Georgia Tech inventors have developed an antenna-less RFID tag which requires neither a tag antenna nor RF front-end circuits, thus leading to a system that does not have limitations on frequency at which tag can operate, can be reprogrammed to perform different functions such as emitting static bits or having dynamic communication, and overall leads to much simpler, smaller, and more reliable system. This technology is based on toggling electronic inverters that switch between two impedance states that can be read using any RF interrogator and a backscatter channel, which allows the information obtained by the RFID tag to be collected without the use of an antenna. This tag has the capability to operate at any frequency and can store a large number of static bits needed for asset identification and tracking or can be used for high data rate communication. Additionally, the technology enables easy programming of the tag such that existing hardware such as FPGAs can be programmed to behave as RFID tags.

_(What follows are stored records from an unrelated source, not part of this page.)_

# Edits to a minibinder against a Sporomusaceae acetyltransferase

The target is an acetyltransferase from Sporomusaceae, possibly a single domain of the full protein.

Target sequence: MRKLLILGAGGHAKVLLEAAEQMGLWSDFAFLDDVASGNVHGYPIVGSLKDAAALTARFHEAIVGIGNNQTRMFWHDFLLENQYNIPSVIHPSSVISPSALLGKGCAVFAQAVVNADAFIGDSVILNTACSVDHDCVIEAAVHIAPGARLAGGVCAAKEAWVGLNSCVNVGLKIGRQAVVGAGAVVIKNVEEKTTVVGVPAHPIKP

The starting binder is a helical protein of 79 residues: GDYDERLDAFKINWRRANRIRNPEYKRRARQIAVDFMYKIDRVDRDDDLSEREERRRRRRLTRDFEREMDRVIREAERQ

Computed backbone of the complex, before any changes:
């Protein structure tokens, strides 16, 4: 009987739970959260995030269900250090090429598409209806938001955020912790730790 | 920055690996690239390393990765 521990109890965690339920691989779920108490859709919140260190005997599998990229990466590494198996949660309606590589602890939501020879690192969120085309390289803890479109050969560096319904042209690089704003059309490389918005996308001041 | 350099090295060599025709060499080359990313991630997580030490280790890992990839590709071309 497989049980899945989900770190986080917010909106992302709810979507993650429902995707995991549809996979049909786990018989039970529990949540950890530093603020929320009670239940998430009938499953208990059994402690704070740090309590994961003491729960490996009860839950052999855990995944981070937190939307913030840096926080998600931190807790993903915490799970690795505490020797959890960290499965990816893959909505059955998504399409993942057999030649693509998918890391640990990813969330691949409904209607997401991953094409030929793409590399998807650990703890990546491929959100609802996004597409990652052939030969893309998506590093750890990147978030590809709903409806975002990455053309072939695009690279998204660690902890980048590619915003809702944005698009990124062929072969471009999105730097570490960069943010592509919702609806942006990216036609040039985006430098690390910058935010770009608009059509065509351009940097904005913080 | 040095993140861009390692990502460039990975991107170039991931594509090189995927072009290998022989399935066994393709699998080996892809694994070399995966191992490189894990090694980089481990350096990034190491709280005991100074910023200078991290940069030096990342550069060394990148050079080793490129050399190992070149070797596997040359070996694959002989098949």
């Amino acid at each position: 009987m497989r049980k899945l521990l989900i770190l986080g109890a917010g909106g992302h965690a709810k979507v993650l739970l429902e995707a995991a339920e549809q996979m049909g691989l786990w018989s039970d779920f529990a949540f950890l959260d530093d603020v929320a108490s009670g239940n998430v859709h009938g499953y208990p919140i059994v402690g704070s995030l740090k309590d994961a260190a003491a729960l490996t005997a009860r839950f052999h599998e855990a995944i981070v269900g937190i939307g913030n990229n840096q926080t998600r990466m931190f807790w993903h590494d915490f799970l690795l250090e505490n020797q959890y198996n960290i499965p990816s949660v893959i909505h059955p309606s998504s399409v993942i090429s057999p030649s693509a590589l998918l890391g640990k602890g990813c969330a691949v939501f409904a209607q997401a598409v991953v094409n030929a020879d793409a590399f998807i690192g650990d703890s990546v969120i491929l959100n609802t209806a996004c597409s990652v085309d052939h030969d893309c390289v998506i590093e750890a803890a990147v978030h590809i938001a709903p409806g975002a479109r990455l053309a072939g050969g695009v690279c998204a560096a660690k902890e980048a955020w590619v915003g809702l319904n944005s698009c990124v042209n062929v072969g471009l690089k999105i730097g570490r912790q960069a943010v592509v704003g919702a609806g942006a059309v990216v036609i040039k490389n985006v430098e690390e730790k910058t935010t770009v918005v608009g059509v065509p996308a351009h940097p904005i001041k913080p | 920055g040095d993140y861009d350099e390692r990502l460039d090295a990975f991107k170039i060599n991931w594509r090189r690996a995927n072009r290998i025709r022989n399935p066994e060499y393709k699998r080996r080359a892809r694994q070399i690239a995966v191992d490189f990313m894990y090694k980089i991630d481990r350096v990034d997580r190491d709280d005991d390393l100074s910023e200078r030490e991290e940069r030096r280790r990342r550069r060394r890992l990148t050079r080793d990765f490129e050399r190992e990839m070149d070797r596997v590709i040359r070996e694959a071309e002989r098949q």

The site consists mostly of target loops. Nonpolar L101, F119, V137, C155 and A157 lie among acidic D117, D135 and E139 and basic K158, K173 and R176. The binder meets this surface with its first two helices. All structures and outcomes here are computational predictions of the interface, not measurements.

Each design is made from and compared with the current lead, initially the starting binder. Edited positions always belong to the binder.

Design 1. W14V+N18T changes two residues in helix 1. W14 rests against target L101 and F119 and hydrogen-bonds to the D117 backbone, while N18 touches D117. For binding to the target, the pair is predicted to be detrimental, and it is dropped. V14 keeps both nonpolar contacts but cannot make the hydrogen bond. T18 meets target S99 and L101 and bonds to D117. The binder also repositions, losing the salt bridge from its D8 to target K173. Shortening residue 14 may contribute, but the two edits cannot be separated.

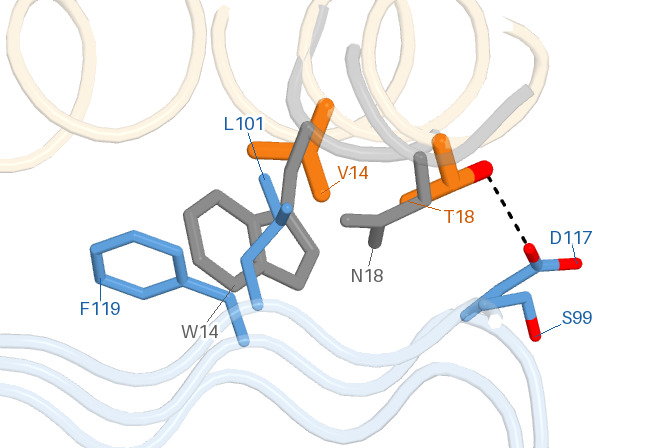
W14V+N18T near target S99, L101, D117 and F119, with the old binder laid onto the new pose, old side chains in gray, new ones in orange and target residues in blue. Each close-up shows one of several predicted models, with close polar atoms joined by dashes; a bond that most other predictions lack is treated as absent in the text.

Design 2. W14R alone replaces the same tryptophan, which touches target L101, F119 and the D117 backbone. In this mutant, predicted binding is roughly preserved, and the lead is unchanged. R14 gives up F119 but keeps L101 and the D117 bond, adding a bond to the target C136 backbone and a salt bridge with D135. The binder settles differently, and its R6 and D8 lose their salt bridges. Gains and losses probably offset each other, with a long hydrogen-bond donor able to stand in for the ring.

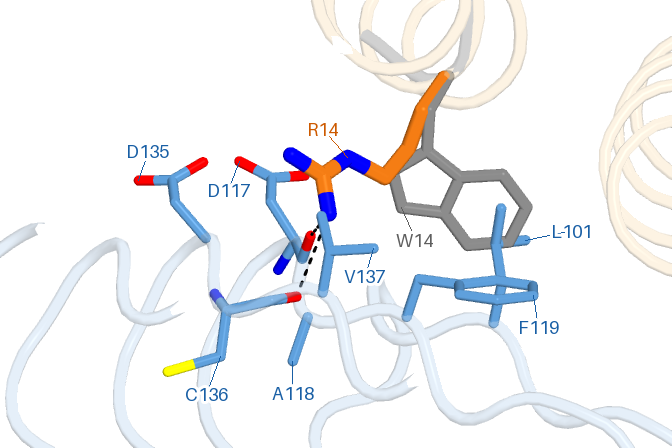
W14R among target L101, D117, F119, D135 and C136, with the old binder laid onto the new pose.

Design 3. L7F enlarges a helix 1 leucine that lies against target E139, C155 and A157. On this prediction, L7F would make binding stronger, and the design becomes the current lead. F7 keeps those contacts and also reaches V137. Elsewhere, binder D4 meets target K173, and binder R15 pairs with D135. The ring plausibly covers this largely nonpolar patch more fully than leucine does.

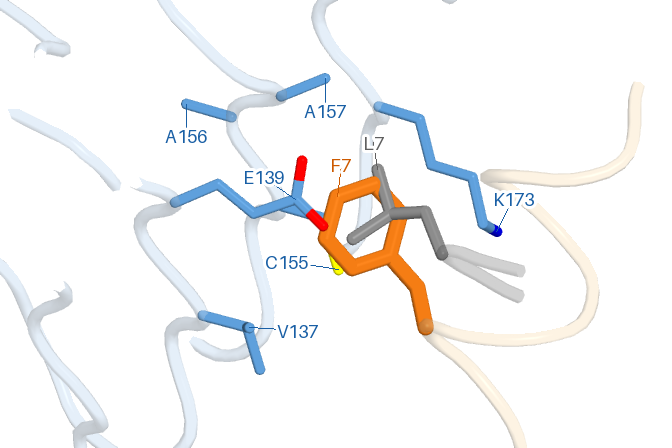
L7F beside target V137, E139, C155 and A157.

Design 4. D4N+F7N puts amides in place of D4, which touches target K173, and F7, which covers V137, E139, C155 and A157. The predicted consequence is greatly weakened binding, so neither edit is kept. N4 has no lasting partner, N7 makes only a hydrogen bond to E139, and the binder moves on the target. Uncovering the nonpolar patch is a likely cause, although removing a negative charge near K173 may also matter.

- Cheaper – minimized transmission components significantly reduces manufacturing costs
- Flexible – tags can be reprogrammed to perform different functions
- Smaller - reduced number of components allows for smaller chips
- Reliable – transmission error rate of the one-millionth order
- Functional – maximum data transmission rate comparable to current RFID tags
- RFID communications (multi-bit communications, high data-rate communications)
- Supply chain management, asset tracking, passport identification (36 bits static ID)
- Data exchange
Radio-frequency identification systems (RFIDs) are highly sought after for many data collection applications, such as tracking devices, identification cards, and contact-less payment. A system of tag antennas and radio-frequency (RF) circuits are required for RFID tags to operate. This multi-component system approach limits at which frequency the tag has to operate, increases the size of the tag, increases manufacturing costs and reliability is dependent on all of the components functioning properly.